What did the man say when he saw a giant herd of elephants coming? "Look! There's a giant herd of elephants coming!"

Why was the 15 year old boy always alone in his bedroom making strange noises? Because he was struggling to fight back the tears following his single mother's recent suicide, driven by her despair over the reality that her son was an out of control drug addict, just like his no-good father who ran out on them.

UN

What's as hard as a rock? A rock

what does a deer and grass have in common? they are both green but i lied about the deer

Today is jessica's birthday and she is turnig 6 She walks in the living room to tell her dad its her birthday. Jessica"Dad, Dad guess how old i am today!" Dad "How old?" Jessica"6 dad im am 6". she walks into the kitchen to tell her Grandad Jessica" papa papa guess how old i am today" Grandad"Well for me to know this you would have to take of your panties" as he tells her she did as she was told. her grandad fingers her and smells her panties. He tells her "You are 6 today" Jessica"How did you know" Grandad"I listen as you told your dad in the dinning room".

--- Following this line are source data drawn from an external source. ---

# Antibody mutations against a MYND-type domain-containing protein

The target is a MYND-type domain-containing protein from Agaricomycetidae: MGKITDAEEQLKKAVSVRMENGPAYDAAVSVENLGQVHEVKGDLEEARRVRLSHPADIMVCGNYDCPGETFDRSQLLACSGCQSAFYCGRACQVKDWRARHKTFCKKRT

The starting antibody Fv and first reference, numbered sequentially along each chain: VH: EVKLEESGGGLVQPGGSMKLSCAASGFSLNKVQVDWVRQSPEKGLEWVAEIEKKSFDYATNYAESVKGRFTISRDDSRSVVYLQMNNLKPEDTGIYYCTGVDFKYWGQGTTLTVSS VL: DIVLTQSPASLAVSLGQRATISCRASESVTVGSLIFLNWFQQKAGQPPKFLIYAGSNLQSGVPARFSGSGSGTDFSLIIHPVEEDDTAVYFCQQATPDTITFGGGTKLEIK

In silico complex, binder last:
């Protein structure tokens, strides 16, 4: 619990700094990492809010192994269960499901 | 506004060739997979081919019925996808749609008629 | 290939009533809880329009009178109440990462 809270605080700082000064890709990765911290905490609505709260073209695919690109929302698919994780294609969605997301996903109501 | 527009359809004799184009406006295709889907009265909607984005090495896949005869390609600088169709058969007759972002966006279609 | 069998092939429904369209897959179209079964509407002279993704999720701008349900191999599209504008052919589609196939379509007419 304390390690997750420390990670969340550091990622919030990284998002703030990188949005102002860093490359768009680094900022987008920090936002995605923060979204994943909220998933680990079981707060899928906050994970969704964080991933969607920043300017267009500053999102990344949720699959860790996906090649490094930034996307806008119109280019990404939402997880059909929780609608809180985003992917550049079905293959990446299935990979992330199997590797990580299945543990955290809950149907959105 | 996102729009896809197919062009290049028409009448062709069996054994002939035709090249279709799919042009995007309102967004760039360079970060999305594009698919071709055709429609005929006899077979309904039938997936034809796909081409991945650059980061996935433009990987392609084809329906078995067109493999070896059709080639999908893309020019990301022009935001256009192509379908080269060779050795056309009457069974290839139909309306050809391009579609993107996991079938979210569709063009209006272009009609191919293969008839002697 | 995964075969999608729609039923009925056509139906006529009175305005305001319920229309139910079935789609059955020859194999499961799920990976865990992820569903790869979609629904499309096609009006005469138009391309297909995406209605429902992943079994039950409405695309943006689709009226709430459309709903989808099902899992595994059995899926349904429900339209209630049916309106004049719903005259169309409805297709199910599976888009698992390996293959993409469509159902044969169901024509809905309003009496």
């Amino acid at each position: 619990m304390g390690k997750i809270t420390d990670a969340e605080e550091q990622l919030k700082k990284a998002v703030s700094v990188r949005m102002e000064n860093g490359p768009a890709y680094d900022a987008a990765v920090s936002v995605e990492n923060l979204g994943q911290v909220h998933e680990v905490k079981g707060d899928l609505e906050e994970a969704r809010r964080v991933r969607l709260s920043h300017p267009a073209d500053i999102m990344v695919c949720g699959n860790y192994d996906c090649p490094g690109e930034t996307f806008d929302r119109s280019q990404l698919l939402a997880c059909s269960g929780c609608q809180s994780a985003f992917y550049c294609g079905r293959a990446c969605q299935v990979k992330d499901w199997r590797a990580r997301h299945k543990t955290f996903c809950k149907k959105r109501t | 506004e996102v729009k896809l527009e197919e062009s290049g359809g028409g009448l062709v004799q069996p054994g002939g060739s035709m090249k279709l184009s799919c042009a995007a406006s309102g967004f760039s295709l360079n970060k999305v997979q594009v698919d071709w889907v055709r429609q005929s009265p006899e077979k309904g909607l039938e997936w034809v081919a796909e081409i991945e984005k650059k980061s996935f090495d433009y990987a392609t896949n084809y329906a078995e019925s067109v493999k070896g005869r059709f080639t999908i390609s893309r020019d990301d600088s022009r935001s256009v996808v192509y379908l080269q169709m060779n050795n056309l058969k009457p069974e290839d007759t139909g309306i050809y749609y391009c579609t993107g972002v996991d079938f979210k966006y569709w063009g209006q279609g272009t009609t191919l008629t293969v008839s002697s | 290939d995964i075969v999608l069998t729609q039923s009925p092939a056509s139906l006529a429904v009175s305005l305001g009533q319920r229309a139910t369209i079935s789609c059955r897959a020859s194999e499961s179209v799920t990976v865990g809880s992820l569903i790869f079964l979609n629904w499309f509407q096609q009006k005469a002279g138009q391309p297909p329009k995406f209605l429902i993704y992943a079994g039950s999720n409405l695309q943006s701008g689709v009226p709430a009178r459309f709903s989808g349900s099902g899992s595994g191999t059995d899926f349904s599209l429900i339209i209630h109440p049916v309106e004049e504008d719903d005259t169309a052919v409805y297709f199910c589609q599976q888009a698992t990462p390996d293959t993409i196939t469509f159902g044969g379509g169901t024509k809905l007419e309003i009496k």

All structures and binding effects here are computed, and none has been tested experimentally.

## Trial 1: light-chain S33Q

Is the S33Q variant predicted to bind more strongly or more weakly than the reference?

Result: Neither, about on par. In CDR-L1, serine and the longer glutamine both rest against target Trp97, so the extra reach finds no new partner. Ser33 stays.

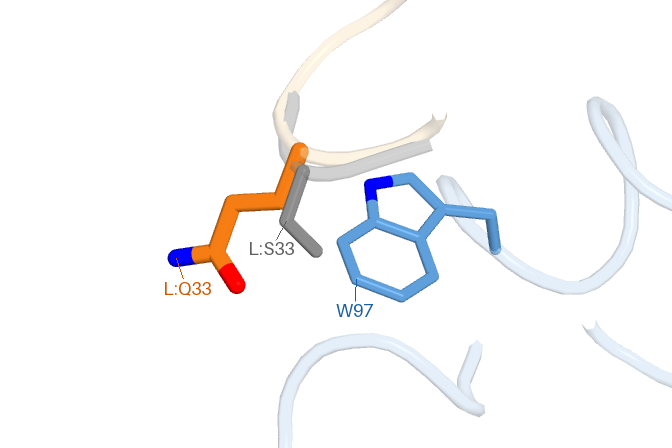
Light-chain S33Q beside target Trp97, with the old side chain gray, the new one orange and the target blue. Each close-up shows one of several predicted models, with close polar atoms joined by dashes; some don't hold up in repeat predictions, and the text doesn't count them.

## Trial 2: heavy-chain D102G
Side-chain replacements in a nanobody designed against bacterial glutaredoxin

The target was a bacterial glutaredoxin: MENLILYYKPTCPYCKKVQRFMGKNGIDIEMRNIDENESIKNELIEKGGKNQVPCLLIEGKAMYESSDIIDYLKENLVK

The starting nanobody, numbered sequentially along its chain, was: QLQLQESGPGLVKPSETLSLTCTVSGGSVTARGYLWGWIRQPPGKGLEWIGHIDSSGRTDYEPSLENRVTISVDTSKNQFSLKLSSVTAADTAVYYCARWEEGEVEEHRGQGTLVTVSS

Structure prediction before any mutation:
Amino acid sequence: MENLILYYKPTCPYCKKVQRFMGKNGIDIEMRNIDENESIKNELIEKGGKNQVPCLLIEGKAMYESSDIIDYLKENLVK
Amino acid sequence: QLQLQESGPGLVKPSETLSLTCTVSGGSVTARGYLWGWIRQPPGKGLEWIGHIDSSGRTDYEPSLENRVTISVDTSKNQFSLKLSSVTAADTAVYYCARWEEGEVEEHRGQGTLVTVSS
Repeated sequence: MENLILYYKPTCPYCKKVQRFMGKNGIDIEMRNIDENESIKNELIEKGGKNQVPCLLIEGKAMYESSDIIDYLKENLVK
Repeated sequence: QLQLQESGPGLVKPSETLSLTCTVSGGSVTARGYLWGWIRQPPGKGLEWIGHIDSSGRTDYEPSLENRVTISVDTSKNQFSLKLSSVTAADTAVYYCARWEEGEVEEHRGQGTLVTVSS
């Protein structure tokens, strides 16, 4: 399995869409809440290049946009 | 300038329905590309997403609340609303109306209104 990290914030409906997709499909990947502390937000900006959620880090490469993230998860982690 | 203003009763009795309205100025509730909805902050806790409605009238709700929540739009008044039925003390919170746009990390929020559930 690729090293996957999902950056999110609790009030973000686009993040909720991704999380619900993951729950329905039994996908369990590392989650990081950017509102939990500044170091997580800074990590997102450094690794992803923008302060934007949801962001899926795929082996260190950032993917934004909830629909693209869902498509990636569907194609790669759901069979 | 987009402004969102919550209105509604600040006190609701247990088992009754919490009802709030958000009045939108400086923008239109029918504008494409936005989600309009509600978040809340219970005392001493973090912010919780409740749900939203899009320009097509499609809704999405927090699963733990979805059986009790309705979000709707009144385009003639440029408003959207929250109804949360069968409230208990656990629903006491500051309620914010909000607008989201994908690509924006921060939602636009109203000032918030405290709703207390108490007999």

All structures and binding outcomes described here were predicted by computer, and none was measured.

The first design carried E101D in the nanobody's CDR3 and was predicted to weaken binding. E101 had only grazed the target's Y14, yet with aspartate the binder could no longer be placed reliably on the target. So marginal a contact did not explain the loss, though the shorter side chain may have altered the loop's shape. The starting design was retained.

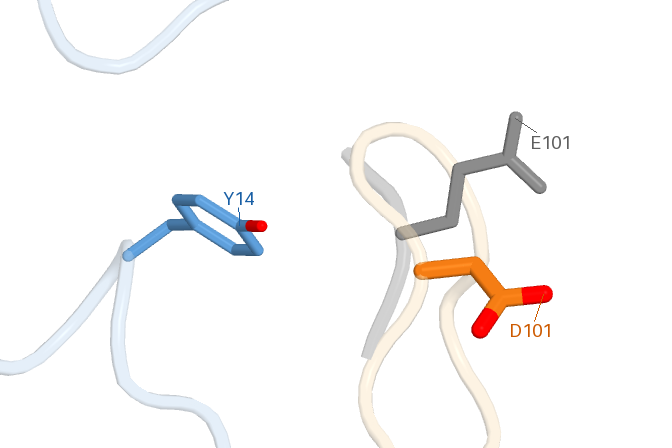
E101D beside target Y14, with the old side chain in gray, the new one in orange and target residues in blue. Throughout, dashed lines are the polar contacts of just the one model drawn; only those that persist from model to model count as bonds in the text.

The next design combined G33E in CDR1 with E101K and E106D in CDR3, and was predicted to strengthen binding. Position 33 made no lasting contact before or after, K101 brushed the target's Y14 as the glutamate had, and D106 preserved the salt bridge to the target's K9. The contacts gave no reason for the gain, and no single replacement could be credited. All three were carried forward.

Last year my wife ran away with my best friend. I really miss him.

Wheres my hood? Behind your neck.

Your mom is so old she died

I once did __________ (went to Hawaii, drank a whole gallon of beer, etc. ), but then I woke up. Works with anything, and people will laugh.

Why did the chicken cross the road? Due to a lack of awareness of its surrounding, it died attempting to cross the road.

Q. What's the difference between a duck? A. One of it's legs.

Why did the racist guy die? Because the black guy stabbed him with a fork.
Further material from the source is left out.